Перед тем как ее карета тронулась, к дверце подошел проститься кособокий, невзрачный, неряшливый герцог-регент. «Я-то думал, что мне придется изгонять дьявола, – усмехнулся он про себя, – на деле же оказывается, что у меня из дому вылетает гогочущая гусыня». А Мария-Августа думала с насмешливым превосходством: «Все те, что остаются, друг друга стоят. Осел осла погоняет». И пастельно нежное личико из-под гигантской черной шляпы с любезной насмешкой улыбалось старому вояке, который захлопнул дверцу, отдал честь и ухмыльнулся с непривычной для себя приветливостью.

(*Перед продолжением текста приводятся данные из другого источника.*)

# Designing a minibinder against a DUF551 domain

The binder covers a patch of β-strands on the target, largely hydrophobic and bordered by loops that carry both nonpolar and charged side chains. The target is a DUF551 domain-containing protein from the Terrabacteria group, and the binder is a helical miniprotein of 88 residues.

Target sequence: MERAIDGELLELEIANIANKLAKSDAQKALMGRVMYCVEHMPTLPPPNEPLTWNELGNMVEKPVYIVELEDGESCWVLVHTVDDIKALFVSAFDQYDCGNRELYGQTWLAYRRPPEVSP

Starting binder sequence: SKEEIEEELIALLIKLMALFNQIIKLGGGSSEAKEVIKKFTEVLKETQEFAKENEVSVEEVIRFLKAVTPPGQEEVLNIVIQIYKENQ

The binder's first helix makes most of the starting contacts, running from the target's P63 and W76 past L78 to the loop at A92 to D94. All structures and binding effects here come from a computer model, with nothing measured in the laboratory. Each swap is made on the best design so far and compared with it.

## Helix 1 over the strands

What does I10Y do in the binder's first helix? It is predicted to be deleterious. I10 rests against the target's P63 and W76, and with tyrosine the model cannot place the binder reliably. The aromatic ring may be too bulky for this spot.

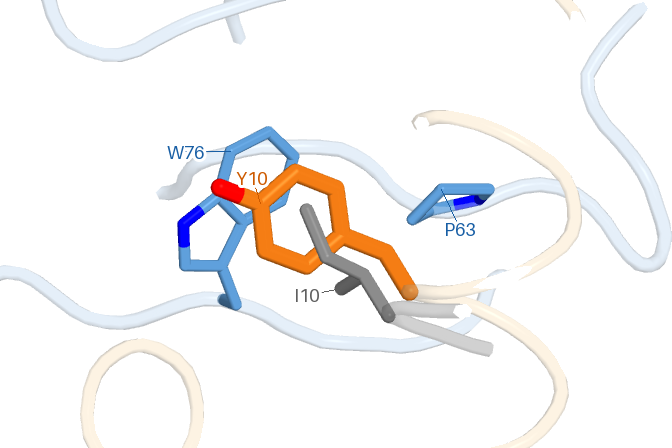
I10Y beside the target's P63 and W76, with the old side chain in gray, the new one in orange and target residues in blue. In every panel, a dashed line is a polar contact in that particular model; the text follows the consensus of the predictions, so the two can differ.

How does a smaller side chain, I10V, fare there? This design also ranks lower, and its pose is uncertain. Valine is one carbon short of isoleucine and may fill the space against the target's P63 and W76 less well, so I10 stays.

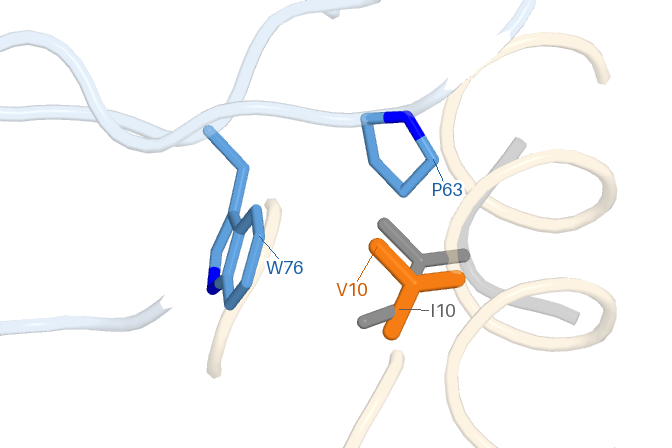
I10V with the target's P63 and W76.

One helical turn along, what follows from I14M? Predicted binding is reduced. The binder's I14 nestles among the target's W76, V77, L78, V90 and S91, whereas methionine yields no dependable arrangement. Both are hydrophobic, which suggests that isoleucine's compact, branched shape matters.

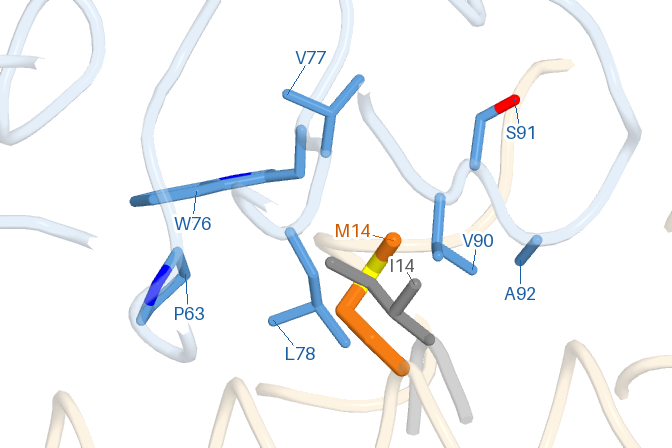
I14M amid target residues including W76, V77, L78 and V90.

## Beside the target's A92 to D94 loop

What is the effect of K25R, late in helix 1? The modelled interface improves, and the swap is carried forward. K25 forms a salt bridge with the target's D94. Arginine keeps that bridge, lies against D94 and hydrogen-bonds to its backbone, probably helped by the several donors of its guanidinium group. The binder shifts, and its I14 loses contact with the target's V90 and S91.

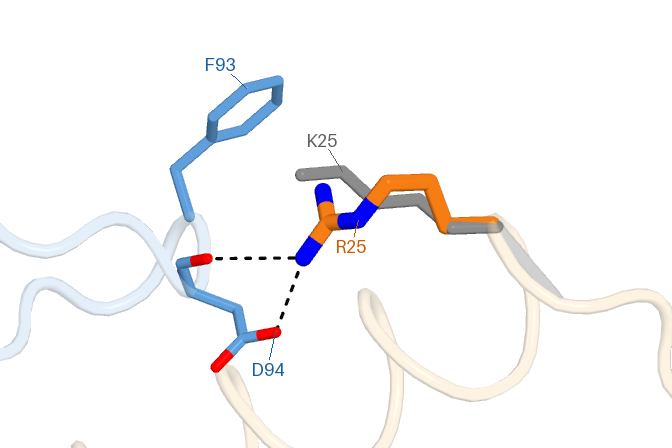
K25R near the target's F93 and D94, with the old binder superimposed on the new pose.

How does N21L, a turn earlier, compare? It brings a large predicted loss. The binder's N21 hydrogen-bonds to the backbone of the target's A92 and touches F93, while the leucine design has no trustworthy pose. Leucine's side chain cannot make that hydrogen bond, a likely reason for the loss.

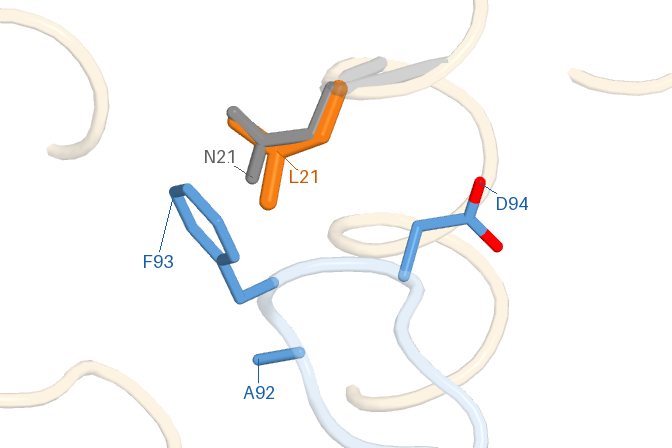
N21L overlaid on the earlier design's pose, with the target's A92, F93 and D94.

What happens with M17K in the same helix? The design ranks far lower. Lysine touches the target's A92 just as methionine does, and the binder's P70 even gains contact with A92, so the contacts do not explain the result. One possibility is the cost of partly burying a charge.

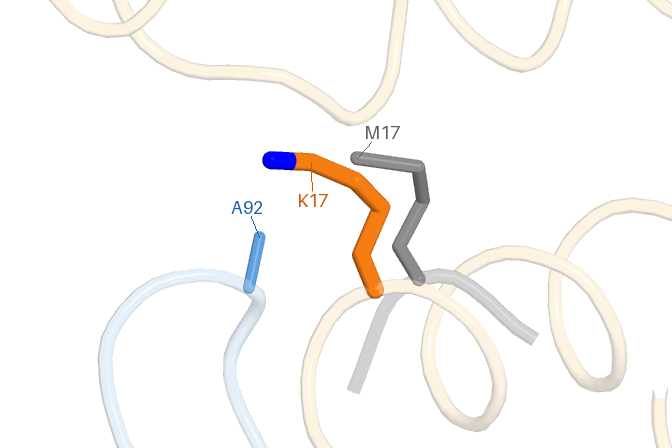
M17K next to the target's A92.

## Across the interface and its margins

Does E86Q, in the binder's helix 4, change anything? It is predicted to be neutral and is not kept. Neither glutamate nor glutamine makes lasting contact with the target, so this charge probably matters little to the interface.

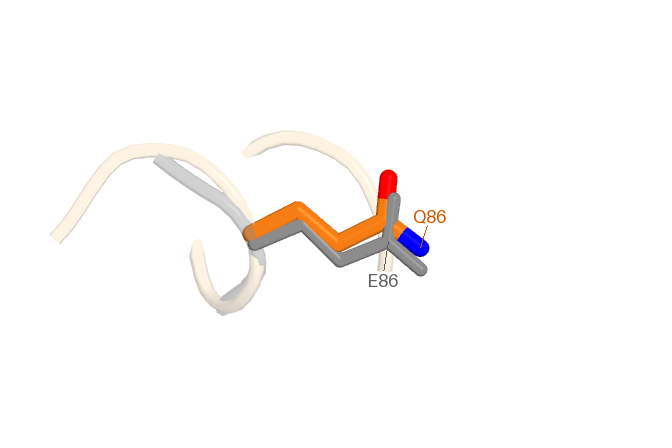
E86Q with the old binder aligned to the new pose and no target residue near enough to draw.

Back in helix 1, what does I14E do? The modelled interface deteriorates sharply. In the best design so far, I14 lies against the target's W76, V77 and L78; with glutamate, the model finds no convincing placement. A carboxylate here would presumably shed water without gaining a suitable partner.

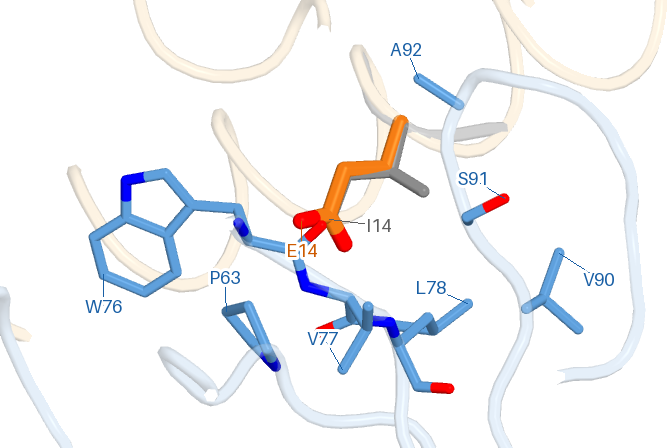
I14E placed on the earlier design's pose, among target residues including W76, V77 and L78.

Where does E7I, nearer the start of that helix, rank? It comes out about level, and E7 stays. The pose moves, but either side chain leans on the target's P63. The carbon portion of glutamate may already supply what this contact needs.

Следственная комиссия, несмотря на все пытки, не добилась от Зюсса ничего, кроме сделанного в общей форме признания, что он имел связи с христианками. Тогда стали вызывать лакеев, камеристок, с пристрастием допрашивали их о мельчайших подробностях. Некоторые подглядывали в замочные скважины, другие слышали взвизгивание и сладострастные стоны. Все эти сведения: где, когда и подолгу ли, – взвешивались, обсуждались на все лады, разжевывались, заносились в протоколы. Обнюхивались простыни, рубашки, ночные горшки, а выводы излагались письменно. Таким образом, мало-помалу был составлен длинный список женщин, высокого и низкого звания, незамужних и состоящих в браке. У всех их судьи жадно и обстоятельно, не упуская ни малейшей детали, выспрашивали, когда, сколько раз, подолгу ли и каким образом обладал ими еврей. Все показания записывали черным по белому в трех экземплярах для сохранения в архиве в качестве исторических материалов государственной важности.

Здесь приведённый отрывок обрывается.